◆ Directions for this task
Isolate every line in the data with the string "HicA" and copy it.

*****

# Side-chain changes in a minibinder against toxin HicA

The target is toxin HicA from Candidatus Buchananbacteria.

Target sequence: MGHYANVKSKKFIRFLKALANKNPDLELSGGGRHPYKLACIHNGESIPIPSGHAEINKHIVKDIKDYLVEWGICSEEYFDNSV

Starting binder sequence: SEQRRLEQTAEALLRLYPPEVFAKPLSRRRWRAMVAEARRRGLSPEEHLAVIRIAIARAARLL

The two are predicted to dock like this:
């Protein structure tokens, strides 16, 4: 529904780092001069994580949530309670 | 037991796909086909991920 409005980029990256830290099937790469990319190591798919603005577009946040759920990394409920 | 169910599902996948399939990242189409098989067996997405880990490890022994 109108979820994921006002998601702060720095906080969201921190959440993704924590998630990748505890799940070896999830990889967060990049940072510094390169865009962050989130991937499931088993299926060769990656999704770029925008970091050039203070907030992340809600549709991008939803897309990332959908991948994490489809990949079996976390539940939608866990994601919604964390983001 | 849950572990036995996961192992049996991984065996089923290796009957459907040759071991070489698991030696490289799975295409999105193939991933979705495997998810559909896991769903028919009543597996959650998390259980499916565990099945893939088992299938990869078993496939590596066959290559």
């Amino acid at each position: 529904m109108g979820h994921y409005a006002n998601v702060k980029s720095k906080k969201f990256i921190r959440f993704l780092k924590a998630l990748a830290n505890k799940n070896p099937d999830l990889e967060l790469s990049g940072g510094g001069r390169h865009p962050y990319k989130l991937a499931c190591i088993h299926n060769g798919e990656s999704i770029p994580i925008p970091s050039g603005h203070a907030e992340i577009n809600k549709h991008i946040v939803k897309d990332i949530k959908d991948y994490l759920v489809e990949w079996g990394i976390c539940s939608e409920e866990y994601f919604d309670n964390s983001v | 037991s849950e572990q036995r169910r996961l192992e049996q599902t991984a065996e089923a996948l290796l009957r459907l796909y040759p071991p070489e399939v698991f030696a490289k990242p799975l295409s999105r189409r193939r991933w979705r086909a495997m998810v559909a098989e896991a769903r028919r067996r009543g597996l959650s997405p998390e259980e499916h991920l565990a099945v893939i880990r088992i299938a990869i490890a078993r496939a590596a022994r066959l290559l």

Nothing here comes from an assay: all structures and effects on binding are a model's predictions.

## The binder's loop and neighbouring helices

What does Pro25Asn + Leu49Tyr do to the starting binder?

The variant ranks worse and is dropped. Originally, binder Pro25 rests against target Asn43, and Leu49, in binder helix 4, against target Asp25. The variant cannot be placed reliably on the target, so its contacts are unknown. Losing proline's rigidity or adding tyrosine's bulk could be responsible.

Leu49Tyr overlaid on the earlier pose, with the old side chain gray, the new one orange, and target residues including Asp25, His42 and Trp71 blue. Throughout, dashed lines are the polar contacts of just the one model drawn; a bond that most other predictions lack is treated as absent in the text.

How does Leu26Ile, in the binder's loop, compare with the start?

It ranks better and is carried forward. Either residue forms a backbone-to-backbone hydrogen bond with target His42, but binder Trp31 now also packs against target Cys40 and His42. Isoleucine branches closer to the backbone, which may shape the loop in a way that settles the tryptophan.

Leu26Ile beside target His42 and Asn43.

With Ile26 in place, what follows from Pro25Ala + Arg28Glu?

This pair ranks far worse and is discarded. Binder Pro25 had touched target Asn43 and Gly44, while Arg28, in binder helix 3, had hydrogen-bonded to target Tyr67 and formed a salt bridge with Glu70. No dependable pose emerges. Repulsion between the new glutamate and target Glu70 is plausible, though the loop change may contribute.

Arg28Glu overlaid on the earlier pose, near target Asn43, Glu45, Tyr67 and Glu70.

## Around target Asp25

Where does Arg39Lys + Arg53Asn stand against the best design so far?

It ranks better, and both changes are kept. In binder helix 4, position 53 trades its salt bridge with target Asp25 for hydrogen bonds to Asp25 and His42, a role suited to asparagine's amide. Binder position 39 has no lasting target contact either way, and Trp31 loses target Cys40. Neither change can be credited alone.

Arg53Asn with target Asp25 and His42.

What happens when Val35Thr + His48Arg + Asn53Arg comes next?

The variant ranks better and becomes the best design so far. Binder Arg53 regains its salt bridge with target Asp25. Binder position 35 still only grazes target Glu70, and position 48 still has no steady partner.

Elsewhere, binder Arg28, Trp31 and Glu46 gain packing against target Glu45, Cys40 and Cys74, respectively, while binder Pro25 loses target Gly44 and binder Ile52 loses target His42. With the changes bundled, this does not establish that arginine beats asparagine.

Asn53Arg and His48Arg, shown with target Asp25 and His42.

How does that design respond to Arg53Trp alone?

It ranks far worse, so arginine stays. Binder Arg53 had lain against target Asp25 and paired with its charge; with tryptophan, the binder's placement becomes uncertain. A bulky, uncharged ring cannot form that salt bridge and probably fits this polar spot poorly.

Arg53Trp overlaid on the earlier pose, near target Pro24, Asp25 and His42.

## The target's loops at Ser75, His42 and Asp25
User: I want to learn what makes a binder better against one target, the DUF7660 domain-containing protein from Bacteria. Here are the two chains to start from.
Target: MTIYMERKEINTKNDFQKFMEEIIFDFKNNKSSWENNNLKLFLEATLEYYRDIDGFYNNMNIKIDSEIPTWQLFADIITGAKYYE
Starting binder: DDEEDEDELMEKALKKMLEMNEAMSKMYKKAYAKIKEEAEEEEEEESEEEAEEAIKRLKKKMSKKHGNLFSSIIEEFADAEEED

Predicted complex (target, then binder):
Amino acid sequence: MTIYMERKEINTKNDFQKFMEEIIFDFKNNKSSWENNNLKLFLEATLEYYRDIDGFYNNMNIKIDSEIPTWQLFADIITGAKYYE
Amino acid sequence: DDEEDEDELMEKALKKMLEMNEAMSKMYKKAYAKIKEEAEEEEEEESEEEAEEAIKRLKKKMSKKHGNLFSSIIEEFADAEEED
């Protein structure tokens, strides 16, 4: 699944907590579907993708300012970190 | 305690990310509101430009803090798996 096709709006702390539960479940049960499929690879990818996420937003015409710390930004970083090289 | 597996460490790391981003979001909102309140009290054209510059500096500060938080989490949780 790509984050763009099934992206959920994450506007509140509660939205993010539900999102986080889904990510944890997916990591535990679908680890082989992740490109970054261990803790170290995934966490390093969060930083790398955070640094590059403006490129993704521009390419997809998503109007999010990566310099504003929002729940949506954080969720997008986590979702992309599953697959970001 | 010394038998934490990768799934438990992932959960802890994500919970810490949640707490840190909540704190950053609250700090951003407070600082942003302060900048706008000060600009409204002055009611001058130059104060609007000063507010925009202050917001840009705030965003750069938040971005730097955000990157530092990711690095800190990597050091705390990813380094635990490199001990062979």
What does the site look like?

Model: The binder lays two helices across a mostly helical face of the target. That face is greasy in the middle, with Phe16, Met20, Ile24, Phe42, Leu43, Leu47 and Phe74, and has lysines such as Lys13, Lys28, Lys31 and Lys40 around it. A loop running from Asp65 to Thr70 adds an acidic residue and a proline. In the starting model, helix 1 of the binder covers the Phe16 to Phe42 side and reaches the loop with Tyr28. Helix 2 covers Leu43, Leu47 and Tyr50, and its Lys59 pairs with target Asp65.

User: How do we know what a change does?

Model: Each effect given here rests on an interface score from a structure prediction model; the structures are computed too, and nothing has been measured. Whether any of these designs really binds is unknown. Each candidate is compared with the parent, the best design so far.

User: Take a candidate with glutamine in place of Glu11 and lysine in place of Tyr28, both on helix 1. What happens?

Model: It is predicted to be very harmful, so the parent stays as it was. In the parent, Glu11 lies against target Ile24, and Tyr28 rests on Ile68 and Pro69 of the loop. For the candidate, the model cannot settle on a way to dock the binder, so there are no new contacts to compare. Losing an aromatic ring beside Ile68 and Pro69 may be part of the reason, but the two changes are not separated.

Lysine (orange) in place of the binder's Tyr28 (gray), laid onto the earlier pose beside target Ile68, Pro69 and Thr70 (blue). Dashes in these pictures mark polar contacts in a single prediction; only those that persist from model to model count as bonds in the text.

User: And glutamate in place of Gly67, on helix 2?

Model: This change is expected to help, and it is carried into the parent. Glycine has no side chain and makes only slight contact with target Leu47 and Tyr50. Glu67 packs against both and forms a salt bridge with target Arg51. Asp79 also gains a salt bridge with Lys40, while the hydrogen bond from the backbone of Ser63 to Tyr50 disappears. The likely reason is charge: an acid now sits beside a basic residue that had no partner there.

*****

◆ Solution for this exercise
# Side-chain changes in a minibinder against toxin HicA
The target is toxin HicA from Candidatus Buchananbacteria.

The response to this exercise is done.